* Records contained in a dataset:
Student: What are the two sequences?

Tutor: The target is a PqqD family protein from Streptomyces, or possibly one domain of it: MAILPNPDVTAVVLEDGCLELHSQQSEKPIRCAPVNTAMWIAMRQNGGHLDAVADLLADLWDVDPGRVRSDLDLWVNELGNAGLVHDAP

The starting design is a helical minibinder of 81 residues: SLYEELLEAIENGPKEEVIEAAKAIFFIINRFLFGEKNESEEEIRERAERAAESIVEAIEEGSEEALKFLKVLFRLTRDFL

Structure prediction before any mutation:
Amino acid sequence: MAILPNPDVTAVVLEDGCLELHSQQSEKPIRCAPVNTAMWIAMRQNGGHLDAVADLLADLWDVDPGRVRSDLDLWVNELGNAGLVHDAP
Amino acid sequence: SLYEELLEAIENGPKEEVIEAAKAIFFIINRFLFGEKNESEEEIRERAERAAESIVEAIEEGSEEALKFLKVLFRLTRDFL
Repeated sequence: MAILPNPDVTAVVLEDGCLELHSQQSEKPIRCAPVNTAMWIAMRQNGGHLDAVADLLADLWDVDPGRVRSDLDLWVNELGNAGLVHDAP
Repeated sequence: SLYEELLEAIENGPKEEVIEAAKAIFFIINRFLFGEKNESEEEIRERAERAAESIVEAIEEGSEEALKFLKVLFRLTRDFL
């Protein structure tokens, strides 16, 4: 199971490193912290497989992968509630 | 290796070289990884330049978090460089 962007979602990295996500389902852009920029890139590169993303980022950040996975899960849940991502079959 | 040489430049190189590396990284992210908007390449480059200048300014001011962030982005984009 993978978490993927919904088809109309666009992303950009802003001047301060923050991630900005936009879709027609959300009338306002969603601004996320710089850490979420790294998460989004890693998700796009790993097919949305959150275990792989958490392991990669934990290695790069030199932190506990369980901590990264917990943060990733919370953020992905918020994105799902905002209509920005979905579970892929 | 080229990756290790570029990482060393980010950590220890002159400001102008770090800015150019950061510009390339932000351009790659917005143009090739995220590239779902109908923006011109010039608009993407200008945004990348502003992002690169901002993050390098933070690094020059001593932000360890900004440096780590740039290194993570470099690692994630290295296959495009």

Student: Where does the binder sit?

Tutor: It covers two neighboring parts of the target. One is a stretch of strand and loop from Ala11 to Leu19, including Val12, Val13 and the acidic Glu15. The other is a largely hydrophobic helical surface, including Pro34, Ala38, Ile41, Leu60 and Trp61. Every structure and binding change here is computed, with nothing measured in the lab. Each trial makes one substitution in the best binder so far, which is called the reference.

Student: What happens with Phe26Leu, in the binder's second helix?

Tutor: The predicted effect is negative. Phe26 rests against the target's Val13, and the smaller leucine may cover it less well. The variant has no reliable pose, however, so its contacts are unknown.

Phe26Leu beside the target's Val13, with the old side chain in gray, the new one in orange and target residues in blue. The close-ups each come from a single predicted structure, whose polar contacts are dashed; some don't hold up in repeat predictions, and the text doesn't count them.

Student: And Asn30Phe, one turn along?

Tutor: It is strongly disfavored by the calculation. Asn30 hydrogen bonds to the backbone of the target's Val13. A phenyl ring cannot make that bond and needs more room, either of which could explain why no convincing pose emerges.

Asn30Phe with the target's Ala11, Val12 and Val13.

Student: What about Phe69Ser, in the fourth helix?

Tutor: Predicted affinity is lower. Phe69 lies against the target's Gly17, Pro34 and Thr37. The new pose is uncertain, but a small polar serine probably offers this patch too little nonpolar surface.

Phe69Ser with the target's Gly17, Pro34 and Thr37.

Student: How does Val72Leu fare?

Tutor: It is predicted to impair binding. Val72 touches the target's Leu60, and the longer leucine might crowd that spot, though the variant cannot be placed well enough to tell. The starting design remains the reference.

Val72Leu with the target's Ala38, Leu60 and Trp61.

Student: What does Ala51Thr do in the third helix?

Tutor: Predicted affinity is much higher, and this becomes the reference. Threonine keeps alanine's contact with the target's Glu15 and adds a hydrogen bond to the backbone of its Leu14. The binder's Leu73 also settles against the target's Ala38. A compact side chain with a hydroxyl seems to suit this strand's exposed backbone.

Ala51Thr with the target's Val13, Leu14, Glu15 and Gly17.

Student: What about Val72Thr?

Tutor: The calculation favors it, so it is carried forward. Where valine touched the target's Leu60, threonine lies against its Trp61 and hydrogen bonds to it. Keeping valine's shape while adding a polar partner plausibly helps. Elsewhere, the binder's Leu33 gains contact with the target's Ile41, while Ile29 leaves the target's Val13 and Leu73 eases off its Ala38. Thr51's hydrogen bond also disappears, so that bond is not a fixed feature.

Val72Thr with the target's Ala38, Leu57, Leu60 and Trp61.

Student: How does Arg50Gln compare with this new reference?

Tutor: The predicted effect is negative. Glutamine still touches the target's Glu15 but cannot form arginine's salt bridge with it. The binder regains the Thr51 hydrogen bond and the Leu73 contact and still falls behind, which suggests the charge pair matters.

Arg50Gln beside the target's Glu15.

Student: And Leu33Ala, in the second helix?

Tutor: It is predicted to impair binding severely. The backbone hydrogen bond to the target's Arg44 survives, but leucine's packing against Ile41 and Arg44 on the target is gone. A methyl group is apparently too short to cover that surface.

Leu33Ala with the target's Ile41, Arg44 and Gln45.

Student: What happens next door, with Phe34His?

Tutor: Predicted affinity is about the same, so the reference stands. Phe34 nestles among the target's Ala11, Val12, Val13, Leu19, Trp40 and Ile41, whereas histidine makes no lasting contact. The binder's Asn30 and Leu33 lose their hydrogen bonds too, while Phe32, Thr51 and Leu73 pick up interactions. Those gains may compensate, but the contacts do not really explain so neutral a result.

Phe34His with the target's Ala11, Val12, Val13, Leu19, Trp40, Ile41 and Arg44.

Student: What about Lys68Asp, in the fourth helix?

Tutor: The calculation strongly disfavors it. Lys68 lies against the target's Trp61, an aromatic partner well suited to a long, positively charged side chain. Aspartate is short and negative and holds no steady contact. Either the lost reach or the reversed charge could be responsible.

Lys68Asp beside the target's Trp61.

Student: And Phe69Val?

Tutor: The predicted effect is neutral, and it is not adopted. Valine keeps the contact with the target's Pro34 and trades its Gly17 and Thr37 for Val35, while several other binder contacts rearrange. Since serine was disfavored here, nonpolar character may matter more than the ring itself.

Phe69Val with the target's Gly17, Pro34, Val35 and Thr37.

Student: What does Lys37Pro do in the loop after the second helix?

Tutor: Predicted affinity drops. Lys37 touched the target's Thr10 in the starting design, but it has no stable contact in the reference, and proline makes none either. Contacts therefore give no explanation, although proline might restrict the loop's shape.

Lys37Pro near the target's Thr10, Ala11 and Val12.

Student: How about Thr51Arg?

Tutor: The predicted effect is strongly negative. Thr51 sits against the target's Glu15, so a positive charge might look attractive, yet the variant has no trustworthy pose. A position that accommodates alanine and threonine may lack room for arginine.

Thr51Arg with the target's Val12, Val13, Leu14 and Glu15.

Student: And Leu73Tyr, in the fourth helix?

* What this task involves: From the records above, repeat exactly the lines from the one with "Val72Thr with the" through the one with "Student: What happens next", both included.

* Exercise output:
Val72Thr with the target's Ala38, Leu57, Leu60 and Trp61.

Student: How does Arg50Gln compare with this new reference?

Tutor: The predicted effect is negative. Glutamine still touches the target's Glu15 but cannot form arginine's salt bridge with it. The binder regains the Thr51 hydrogen bond and the Leu73 contact and still falls behind, which suggests the charge pair matters.

Arg50Gln beside the target's Glu15.

Student: And Leu33Ala, in the second helix?

Tutor: It is predicted to impair binding severely. The backbone hydrogen bond to the target's Arg44 survives, but leucine's packing against Ile41 and Arg44 on the target is gone. A methyl group is apparently too short to cover that surface.

Leu33Ala with the target's Ile41, Arg44 and Gln45.

Student: What happens next door, with Phe34His?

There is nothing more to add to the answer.